Today, I'm experimenting with this recipe that I came across online: coleensrecipesblogspot.com/2010/02/crock-pot-refried-beans-for-crowd.html It had good reviews. I always make my beans on the stovetop.
The recipe calls for using DRY pinto beans, along with spices, bacon, etc., and you cook it for 8 hrs. on high. It included dumping everything in the crockpot at once, including the salt. That made me nervous since I've always heard that you shouldn't put salt in your beans until the last hour of cooking because it interferes with the cooking process. I couldn't bring myself to put in the salt, so I'll do that around 5:30 pm tonight.

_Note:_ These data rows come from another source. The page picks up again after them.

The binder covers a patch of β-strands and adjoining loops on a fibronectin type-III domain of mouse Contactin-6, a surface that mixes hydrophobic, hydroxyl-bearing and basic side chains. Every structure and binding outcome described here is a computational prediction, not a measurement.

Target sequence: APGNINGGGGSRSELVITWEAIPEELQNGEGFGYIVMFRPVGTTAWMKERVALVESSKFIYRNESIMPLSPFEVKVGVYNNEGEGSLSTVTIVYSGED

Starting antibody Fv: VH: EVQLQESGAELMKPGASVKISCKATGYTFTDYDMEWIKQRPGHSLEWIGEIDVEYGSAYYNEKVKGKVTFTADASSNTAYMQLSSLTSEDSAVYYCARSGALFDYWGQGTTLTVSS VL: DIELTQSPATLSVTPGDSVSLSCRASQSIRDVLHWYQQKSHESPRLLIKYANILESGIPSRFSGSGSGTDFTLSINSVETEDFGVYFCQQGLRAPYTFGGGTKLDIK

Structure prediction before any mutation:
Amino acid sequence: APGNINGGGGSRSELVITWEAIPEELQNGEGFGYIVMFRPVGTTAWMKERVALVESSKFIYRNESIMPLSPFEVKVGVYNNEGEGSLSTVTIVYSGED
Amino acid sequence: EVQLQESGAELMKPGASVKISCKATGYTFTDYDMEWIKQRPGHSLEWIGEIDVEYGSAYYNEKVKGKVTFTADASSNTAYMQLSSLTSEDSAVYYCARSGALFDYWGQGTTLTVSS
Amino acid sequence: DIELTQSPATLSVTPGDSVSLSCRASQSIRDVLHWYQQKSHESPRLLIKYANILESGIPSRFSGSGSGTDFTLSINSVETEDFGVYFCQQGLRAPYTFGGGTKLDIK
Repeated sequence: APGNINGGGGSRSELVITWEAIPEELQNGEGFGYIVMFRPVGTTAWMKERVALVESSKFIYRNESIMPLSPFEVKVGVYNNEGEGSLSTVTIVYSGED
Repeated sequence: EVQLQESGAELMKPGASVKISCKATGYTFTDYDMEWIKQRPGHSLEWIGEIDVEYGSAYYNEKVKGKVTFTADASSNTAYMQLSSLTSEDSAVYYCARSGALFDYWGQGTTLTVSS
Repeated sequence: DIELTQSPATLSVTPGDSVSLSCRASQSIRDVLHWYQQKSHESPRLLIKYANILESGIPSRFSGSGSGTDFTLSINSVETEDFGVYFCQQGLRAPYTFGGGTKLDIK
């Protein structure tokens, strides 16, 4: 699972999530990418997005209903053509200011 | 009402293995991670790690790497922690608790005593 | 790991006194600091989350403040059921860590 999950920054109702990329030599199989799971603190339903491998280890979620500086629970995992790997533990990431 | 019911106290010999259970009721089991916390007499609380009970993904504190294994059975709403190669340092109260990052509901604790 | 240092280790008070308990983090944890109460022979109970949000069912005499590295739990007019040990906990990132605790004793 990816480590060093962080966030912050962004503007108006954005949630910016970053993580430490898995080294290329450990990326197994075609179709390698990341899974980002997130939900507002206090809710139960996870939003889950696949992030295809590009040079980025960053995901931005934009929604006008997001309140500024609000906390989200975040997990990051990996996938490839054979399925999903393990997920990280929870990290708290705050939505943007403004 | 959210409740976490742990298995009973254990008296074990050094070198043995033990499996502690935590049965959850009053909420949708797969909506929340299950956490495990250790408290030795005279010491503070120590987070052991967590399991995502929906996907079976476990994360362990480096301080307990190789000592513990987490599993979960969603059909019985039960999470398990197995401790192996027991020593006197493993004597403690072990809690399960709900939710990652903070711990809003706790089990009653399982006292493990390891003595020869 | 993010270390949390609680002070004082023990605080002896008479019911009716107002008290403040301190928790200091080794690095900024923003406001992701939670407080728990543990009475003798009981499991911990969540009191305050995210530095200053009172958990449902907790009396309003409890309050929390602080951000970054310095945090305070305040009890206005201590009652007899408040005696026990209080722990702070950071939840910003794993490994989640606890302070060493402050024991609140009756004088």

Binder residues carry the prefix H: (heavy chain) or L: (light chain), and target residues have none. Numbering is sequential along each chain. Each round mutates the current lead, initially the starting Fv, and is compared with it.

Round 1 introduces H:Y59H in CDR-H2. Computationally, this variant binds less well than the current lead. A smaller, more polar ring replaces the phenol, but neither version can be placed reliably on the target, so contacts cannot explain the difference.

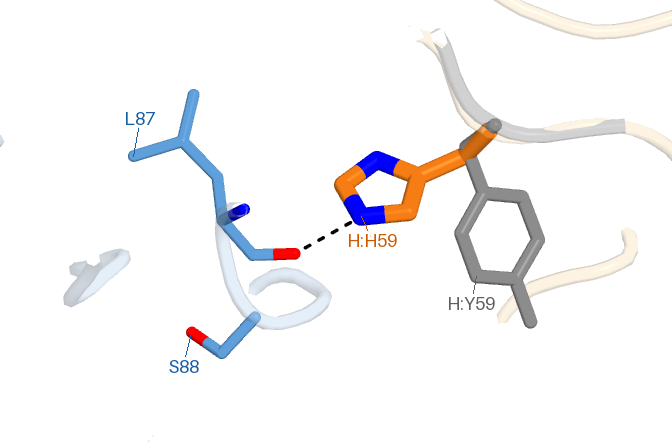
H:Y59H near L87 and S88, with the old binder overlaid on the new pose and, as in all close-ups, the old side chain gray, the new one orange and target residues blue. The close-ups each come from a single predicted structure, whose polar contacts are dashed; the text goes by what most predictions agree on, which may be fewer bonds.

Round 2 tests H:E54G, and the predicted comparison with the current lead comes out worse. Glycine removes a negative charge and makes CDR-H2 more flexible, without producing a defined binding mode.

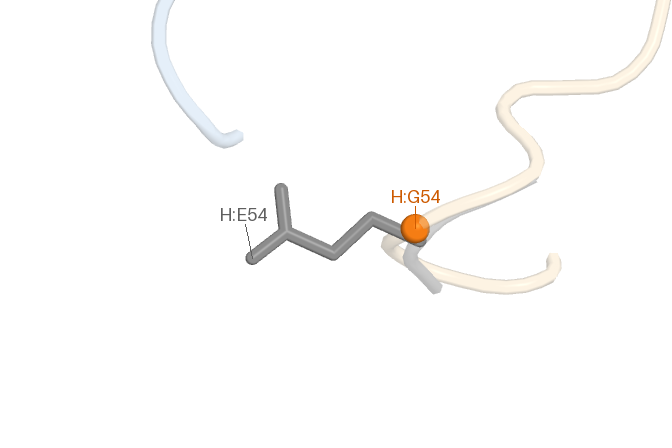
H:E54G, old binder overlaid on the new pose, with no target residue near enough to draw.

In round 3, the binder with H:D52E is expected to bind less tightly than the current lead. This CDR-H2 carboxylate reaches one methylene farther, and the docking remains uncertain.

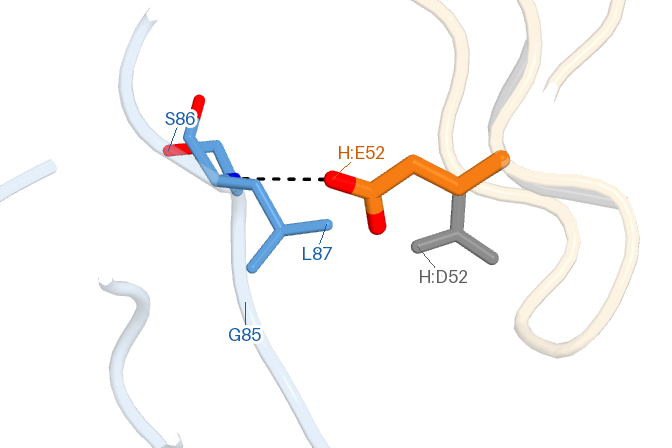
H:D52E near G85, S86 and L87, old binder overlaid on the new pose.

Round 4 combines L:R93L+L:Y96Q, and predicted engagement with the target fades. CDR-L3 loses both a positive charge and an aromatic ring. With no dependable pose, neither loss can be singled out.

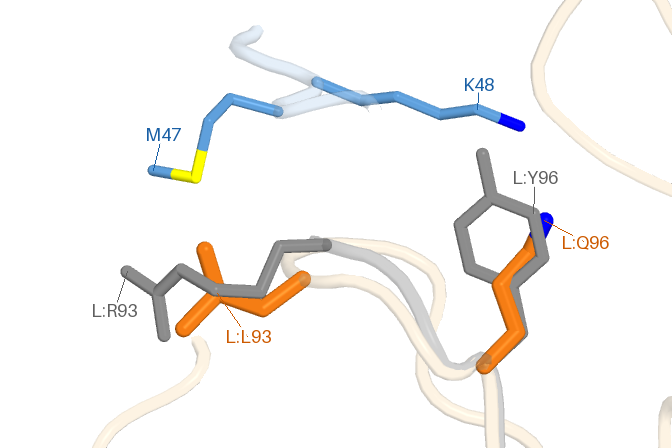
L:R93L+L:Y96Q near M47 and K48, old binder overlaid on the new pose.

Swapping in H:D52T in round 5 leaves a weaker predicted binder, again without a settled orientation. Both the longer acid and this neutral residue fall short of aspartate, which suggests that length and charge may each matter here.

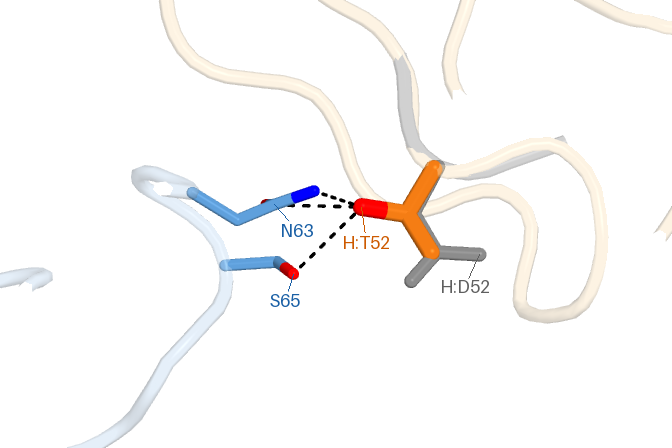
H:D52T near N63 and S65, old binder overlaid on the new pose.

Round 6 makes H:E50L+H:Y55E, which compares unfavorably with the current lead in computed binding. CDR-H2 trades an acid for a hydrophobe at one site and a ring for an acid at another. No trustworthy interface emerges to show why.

I thought this method might be a convenient alternative for those times when I don't the time to be a slave to the stove, or have forgotten to soak the beans overnight, or don't care to do the "quick-cook" method for the beans. I'll let you know if they turn out.
I always add salt to my pintos at the beginning. I might have to add more that evening...
But I soak my beans overnight, then rinse and put in slow cooker. Give a good stir when I get home from work. My biggest problem is now that husband is retired and home all day, he stirs during the day. I don't wanted broken up or refried beans...I'm want beans! Besides, every time the lid is taken off, it takes a while to get back to temperature - he does it regardless of what's in the pot. I may have to get a slow cooker with a locking lid and take the key with me. LOL
The beans turned out great! I will definitely use that process in the future. The recipe called for 1 1/2 lbs. pintos and 9 c water. Too much liquid, I think I could easily cut back the water to 7 1/2 or 7 cups. When I do them on the stovetop, I make a lb of pintos and use 6 c of water.
I always put an oven mitt on the top of my slowcooker. That reminds DH that it's "hands off." Works for me!